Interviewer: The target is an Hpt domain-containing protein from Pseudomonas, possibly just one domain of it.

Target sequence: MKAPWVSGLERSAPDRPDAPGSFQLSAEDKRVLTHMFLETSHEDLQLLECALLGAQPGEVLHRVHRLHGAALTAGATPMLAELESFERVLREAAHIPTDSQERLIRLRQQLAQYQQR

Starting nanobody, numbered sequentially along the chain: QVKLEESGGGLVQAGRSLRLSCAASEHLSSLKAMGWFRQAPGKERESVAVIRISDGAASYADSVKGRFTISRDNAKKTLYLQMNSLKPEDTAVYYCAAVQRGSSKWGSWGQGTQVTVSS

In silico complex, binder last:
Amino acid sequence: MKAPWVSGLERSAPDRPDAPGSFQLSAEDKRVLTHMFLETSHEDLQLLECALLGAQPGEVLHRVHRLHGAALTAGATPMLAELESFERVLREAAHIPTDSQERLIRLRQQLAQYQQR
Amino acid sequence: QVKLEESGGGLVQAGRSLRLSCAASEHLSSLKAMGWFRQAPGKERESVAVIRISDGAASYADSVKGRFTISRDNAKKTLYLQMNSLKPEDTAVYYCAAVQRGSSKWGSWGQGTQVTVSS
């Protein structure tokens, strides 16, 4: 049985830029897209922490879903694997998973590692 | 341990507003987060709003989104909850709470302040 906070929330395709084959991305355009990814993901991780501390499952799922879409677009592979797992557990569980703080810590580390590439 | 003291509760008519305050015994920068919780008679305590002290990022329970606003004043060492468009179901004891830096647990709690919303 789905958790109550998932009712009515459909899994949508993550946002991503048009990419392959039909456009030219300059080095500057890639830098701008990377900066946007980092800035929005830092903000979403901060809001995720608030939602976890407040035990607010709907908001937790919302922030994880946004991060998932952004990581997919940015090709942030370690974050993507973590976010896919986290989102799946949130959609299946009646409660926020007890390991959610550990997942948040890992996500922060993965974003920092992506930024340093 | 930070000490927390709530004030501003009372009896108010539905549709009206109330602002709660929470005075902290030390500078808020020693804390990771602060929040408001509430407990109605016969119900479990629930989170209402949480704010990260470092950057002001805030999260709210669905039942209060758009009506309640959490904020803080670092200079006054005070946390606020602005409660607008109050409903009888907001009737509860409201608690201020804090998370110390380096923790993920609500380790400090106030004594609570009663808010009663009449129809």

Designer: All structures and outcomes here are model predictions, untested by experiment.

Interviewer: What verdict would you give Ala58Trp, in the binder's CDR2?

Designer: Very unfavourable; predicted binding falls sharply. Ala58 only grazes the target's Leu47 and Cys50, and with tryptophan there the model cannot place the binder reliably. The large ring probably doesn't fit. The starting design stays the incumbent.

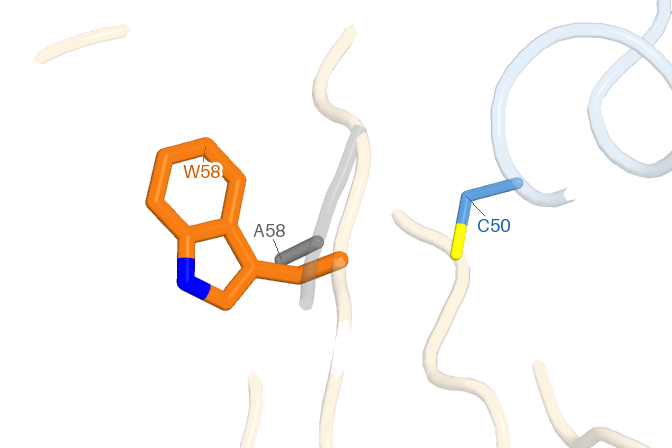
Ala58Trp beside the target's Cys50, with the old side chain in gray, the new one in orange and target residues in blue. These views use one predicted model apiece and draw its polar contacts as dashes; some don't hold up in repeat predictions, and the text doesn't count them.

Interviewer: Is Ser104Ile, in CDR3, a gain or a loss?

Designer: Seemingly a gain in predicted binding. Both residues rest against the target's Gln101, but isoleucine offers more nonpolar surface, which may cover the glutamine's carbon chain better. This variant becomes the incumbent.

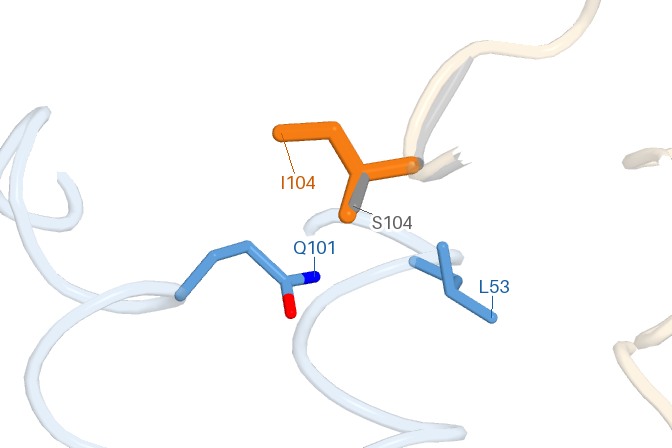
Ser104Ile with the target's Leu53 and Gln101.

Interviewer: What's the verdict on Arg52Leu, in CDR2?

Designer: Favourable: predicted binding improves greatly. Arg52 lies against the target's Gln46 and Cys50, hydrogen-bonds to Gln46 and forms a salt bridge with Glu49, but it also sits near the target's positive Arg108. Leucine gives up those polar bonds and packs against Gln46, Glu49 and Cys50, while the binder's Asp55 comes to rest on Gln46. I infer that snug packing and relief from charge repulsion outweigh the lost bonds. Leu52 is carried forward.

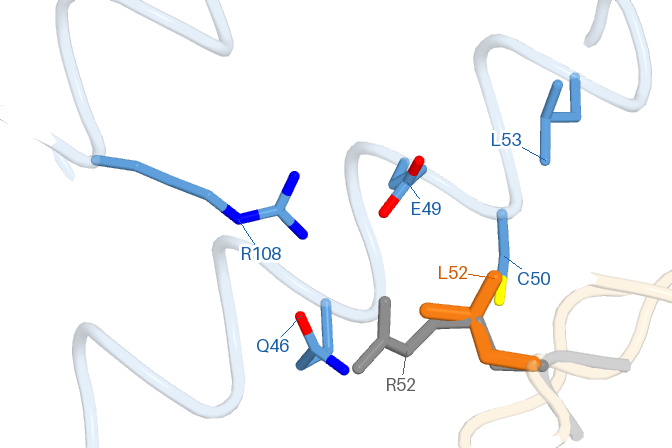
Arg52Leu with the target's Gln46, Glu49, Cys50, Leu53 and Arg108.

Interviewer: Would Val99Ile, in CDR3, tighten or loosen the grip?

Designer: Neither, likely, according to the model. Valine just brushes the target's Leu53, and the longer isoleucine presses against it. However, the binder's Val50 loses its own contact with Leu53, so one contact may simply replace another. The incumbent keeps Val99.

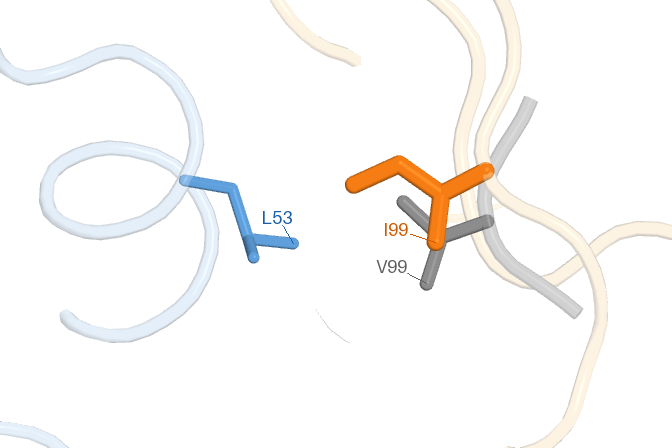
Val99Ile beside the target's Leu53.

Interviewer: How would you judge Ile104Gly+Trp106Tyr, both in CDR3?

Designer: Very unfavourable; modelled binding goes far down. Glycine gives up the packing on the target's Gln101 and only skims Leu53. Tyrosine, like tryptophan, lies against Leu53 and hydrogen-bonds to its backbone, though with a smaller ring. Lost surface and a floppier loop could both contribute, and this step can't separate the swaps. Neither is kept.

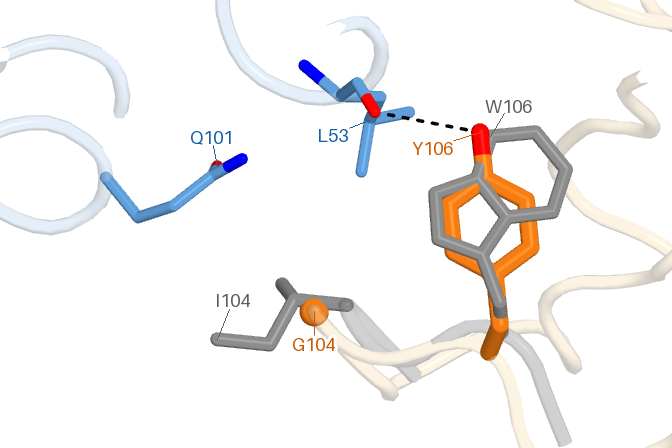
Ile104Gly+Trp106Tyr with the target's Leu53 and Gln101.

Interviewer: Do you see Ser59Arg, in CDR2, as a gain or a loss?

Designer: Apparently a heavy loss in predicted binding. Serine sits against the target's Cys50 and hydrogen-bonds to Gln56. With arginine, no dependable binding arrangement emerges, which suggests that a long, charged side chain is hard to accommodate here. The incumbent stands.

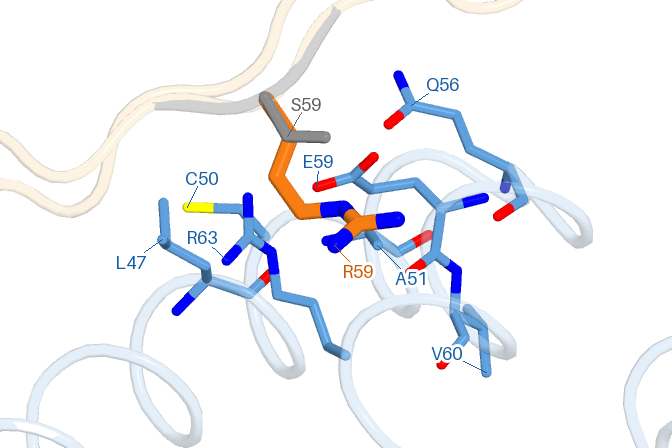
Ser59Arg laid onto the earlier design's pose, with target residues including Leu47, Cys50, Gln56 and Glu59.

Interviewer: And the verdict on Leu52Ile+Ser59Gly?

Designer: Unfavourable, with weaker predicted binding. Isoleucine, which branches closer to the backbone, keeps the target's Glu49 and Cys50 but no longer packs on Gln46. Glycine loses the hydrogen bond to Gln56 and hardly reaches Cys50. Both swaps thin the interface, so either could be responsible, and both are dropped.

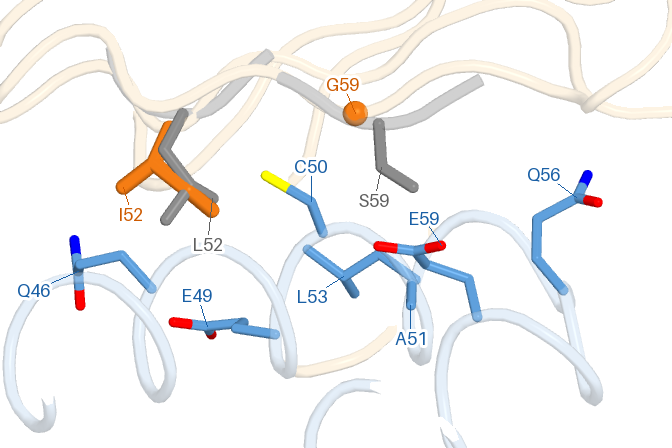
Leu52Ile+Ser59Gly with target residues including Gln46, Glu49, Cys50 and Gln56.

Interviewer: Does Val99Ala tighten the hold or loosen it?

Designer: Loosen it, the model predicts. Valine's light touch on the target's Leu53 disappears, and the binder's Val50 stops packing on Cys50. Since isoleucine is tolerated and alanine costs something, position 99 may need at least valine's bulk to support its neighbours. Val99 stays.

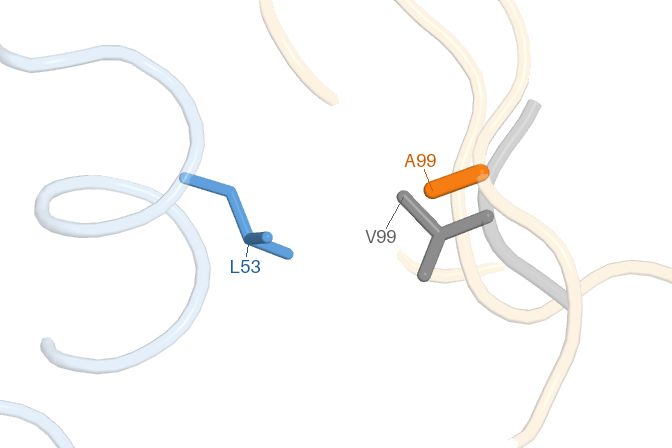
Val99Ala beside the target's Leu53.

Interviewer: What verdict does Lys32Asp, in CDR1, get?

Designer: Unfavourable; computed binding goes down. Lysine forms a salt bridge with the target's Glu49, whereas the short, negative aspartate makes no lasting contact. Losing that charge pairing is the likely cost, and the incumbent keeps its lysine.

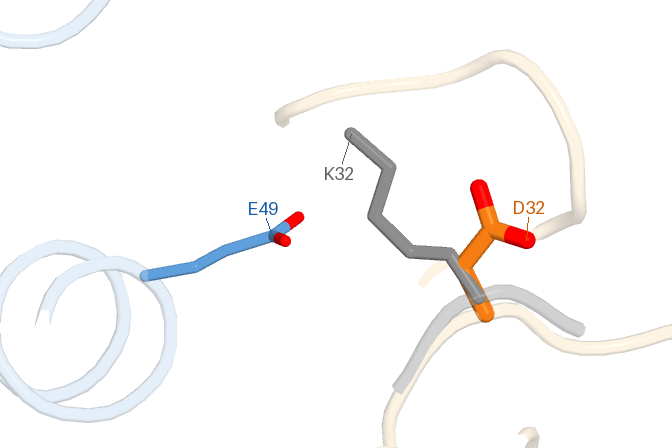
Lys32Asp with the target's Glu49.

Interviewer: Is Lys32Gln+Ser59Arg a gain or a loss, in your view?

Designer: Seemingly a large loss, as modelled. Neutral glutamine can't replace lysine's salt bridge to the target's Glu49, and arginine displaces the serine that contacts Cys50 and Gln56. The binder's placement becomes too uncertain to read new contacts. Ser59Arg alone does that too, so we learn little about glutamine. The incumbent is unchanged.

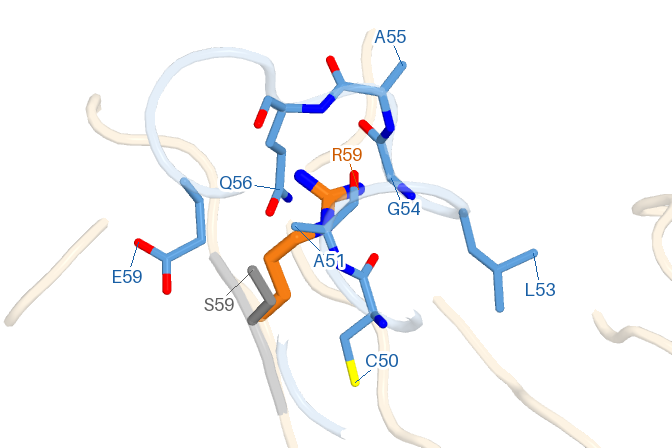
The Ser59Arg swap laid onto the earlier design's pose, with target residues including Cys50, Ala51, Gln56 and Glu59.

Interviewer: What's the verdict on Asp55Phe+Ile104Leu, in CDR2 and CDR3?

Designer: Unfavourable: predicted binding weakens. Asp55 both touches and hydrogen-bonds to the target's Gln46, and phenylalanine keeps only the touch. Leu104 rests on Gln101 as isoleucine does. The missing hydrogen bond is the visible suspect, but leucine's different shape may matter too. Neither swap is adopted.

=======

• [PROBLEM DESCRIPTION]: Since the copy must contain no pictures, return only the text of the records, exactly as it stands.

• [SOLUTION]:
Interviewer: The target is an Hpt domain-containing protein from Pseudomonas, possibly just one domain of it.

Target sequence: MKAPWVSGLERSAPDRPDAPGSFQLSAEDKRVLTHMFLETSHEDLQLLECALLGAQPGEVLHRVHRLHGAALTAGATPMLAELESFERVLREAAHIPTDSQERLIRLRQQLAQYQQR

Starting nanobody, numbered sequentially along the chain: QVKLEESGGGLVQAGRSLRLSCAASEHLSSLKAMGWFRQAPGKERESVAVIRISDGAASYADSVKGRFTISRDNAKKTLYLQMNSLKPEDTAVYYCAAVQRGSSKWGSWGQGTQVTVSS

In silico complex, binder last:
Amino acid sequence: MKAPWVSGLERSAPDRPDAPGSFQLSAEDKRVLTHMFLETSHEDLQLLECALLGAQPGEVLHRVHRLHGAALTAGATPMLAELESFERVLREAAHIPTDSQERLIRLRQQLAQYQQR
Amino acid sequence: QVKLEESGGGLVQAGRSLRLSCAASEHLSSLKAMGWFRQAPGKERESVAVIRISDGAASYADSVKGRFTISRDNAKKTLYLQMNSLKPEDTAVYYCAAVQRGSSKWGSWGQGTQVTVSS
């Protein structure tokens, strides 16, 4: 049985830029897209922490879903694997998973590692 | 341990507003987060709003989104909850709470302040 906070929330395709084959991305355009990814993901991780501390499952799922879409677009592979797992557990569980703080810590580390590439 | 003291509760008519305050015994920068919780008679305590002290990022329970606003004043060492468009179901004891830096647990709690919303 789905958790109550998932009712009515459909899994949508993550946002991503048009990419392959039909456009030219300059080095500057890639830098701008990377900066946007980092800035929005830092903000979403901060809001995720608030939602976890407040035990607010709907908001937790919302922030994880946004991060998932952004990581997919940015090709942030370690974050993507973590976010896919986290989102799946949130959609299946009646409660926020007890390991959610550990997942948040890992996500922060993965974003920092992506930024340093 | 930070000490927390709530004030501003009372009896108010539905549709009206109330602002709660929470005075902290030390500078808020020693804390990771602060929040408001509430407990109605016969119900479990629930989170209402949480704010990260470092950057002001805030999260709210669905039942209060758009009506309640959490904020803080670092200079006054005070946390606020602005409660607008109050409903009888907001009737509860409201608690201020804090998370110390380096923790993920609500380790400090106030004594609570009663808010009663009449129809």

Designer: All structures and outcomes here are model predictions, untested by experiment.

Interviewer: What verdict would you give Ala58Trp, in the binder's CDR2?

Designer: Very unfavourable; predicted binding falls sharply. Ala58 only grazes the target's Leu47 and Cys50, and with tryptophan there the model cannot place the binder reliably. The large ring probably doesn't fit. The starting design stays the incumbent.

Ala58Trp beside the target's Cys50, with the old side chain in gray, the new one in orange and target residues in blue. These views use one predicted model apiece and draw its polar contacts as dashes; some don't hold up in repeat predictions, and the text doesn't count them.

Interviewer: Is Ser104Ile, in CDR3, a gain or a loss?

Designer: Seemingly a gain in predicted binding. Both residues rest against the target's Gln101, but isoleucine offers more nonpolar surface, which may cover the glutamine's carbon chain better. This variant becomes the incumbent.

Ser104Ile with the target's Leu53 and Gln101.

Interviewer: What's the verdict on Arg52Leu, in CDR2?

Designer: Favourable: predicted binding improves greatly. Arg52 lies against the target's Gln46 and Cys50, hydrogen-bonds to Gln46 and forms a salt bridge with Glu49, but it also sits near the target's positive Arg108. Leucine gives up those polar bonds and packs against Gln46, Glu49 and Cys50, while the binder's Asp55 comes to rest on Gln46. I infer that snug packing and relief from charge repulsion outweigh the lost bonds. Leu52 is carried forward.

Arg52Leu with the target's Gln46, Glu49, Cys50, Leu53 and Arg108.

Interviewer: Would Val99Ile, in CDR3, tighten or loosen the grip?

Designer: Neither, likely, according to the model. Valine just brushes the target's Leu53, and the longer isoleucine presses against it. However, the binder's Val50 loses its own contact with Leu53, so one contact may simply replace another. The incumbent keeps Val99.

Val99Ile beside the target's Leu53.

Interviewer: How would you judge Ile104Gly+Trp106Tyr, both in CDR3?

Designer: Very unfavourable; modelled binding goes far down. Glycine gives up the packing on the target's Gln101 and only skims Leu53. Tyrosine, like tryptophan, lies against Leu53 and hydrogen-bonds to its backbone, though with a smaller ring. Lost surface and a floppier loop could both contribute, and this step can't separate the swaps. Neither is kept.

Ile104Gly+Trp106Tyr with the target's Leu53 and Gln101.

Interviewer: Do you see Ser59Arg, in CDR2, as a gain or a loss?

Designer: Apparently a heavy loss in predicted binding. Serine sits against the target's Cys50 and hydrogen-bonds to Gln56. With arginine, no dependable binding arrangement emerges, which suggests that a long, charged side chain is hard to accommodate here. The incumbent stands.

Ser59Arg laid onto the earlier design's pose, with target residues including Leu47, Cys50, Gln56 and Glu59.

Interviewer: And the verdict on Leu52Ile+Ser59Gly?

Designer: Unfavourable, with weaker predicted binding. Isoleucine, which branches closer to the backbone, keeps the target's Glu49 and Cys50 but no longer packs on Gln46. Glycine loses the hydrogen bond to Gln56 and hardly reaches Cys50. Both swaps thin the interface, so either could be responsible, and both are dropped.

Leu52Ile+Ser59Gly with target residues including Gln46, Glu49, Cys50 and Gln56.

Interviewer: Does Val99Ala tighten the hold or loosen it?

Designer: Loosen it, the model predicts. Valine's light touch on the target's Leu53 disappears, and the binder's Val50 stops packing on Cys50. Since isoleucine is tolerated and alanine costs something, position 99 may need at least valine's bulk to support its neighbours. Val99 stays.

Val99Ala beside the target's Leu53.

Interviewer: What verdict does Lys32Asp, in CDR1, get?

Designer: Unfavourable; computed binding goes down. Lysine forms a salt bridge with the target's Glu49, whereas the short, negative aspartate makes no lasting contact. Losing that charge pairing is the likely cost, and the incumbent keeps its lysine.

Lys32Asp with the target's Glu49.

Interviewer: Is Lys32Gln+Ser59Arg a gain or a loss, in your view?

Designer: Seemingly a large loss, as modelled. Neutral glutamine can't replace lysine's salt bridge to the target's Glu49, and arginine displaces the serine that contacts Cys50 and Gln56. The binder's placement becomes too uncertain to read new contacts. Ser59Arg alone does that too, so we learn little about glutamine. The incumbent is unchanged.

The Ser59Arg swap laid onto the earlier design's pose, with target residues including Cys50, Ala51, Gln56 and Glu59.

Interviewer: What's the verdict on Asp55Phe+Ile104Leu, in CDR2 and CDR3?

Designer: Unfavourable: predicted binding weakens. Asp55 both touches and hydrogen-bonds to the target's Gln46, and phenylalanine keeps only the touch. Leu104 rests on Gln101 as isoleucine does. The missing hydrogen bond is the visible suspect, but leucine's different shape may matter too. Neither swap is adopted.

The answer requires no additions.